In reality, though, that might be an unfair overgeneralization. Historians struggle to reconstruct what the Pharisees taught and believed, or how much influence they actually had in the lives of others. And remember, not all the Pharisees opposed Jesus.
So here, in tandem with the passage from Micah 6 that we’ve been exploring, I want us to think of the Pharisees as representing an approach to religion and spirituality that by now should sound familiar. The verse from Proverbs above is one way of boiling down Micah’s criticism of the people of Judah. Whereas they seem quite willing to bring whatever ritual sacrifice God requires, no matter how extreme, what God really wants is a people of godly character.

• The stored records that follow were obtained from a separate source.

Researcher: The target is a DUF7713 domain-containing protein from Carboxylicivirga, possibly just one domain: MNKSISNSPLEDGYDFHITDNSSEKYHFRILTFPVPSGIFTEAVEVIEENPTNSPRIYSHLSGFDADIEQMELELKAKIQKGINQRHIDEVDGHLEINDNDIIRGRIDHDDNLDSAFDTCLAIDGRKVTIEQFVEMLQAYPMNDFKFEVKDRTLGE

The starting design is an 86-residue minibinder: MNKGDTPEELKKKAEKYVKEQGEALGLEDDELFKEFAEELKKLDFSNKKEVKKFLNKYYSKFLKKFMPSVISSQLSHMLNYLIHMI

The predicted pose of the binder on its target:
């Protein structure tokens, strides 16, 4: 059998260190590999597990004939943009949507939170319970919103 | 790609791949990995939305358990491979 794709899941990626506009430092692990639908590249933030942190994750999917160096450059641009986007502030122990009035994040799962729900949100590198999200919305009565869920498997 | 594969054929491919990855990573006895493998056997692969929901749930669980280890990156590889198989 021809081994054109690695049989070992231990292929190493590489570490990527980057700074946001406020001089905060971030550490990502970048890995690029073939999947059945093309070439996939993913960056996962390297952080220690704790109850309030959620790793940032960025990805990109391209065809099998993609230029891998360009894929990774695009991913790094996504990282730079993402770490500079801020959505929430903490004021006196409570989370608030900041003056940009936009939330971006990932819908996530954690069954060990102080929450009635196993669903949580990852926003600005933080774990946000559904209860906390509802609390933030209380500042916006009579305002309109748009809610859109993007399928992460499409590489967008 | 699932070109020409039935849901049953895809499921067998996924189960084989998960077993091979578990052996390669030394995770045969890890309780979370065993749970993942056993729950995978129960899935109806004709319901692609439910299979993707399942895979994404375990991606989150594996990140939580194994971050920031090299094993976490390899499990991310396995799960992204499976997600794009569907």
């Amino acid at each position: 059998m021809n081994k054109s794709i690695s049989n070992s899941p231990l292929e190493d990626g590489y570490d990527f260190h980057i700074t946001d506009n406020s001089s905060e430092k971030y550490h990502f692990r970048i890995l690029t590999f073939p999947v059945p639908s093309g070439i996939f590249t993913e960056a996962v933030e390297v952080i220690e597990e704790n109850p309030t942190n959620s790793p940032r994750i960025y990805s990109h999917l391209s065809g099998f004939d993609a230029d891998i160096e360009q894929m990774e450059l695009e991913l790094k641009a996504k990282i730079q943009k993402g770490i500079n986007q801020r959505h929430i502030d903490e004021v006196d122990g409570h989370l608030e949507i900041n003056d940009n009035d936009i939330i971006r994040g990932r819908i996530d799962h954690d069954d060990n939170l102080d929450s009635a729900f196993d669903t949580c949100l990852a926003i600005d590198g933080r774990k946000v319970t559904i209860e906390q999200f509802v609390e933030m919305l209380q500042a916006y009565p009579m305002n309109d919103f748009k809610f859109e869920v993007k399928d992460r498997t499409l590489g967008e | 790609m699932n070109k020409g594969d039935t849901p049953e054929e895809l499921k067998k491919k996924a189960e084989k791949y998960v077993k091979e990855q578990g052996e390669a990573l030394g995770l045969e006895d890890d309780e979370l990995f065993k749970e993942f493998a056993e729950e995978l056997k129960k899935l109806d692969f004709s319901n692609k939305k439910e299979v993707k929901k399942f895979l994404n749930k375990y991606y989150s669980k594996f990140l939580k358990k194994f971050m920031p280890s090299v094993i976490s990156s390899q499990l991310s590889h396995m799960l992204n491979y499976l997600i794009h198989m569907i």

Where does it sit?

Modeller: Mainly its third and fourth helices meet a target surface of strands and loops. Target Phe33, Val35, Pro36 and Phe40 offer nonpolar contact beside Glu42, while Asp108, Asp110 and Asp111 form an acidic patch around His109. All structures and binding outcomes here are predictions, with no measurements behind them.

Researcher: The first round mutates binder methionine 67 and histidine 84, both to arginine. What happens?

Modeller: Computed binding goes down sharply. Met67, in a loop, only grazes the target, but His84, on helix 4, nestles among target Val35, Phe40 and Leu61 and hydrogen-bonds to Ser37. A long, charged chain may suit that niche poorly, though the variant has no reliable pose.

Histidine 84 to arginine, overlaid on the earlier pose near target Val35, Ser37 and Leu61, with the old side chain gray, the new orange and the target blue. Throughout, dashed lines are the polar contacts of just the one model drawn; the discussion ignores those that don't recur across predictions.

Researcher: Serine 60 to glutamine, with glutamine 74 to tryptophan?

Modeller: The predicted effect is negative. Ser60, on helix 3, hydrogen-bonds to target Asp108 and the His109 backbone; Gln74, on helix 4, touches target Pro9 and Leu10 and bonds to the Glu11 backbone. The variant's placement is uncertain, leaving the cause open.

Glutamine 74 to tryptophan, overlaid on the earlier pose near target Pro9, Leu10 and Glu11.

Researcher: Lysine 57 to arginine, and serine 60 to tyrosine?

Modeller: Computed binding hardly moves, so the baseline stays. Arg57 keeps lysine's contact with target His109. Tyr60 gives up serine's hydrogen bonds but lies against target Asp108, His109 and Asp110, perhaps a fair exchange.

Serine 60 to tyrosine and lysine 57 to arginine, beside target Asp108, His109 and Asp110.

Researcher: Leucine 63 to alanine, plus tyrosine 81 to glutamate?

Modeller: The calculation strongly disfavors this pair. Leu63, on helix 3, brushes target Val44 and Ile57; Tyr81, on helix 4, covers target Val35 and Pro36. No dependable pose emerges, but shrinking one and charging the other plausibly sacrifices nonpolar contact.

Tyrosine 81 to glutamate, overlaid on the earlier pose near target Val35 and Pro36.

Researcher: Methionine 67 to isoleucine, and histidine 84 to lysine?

We can see something similar in Jesus’ criticism of the Pharisees:
Woe to you, teachers of the law and Pharisees, you hypocrites! You give a tenth of your spices—mint, dill and cumin. But you have neglected the more important matters of the law—justice, mercy and faithfulness. You should have practiced the latter, without neglecting the former. (Matt 23:23, NIV)
If Micah had been there, he might have applauded. Being obedient to God’s law was much more about being people of justice and mercy than about keeping meticulous accounts of religious behavior.
I think here too of the calling God gave to his people at the foot of Mount Sinai, before giving them the Ten Commandments:
…you will be for me a kingdom of priests and a holy nation. (Exod 19:6)
It’s not as if God just wanted to have a group of religious people to hang out with. Generations earlier, God had promised to bless Abraham so that all the people of the earth would be blessed through him in turn (Gen 12:3). Here, at Sinai, the people are called to holiness to serve a priestly function, not merely for themselves, but for others. We can see this clearly in the way the apostle Peter picks up the same language:
But you are a chosen people, a royal priesthood, a holy nation, God’s special possession, that you may declare the praises of him who called you out of darkness into his wonderful light. Once you were not a people, but now you are the people of God; once you had not received mercy, but now you have received mercy. (1 Pet 2:9-10)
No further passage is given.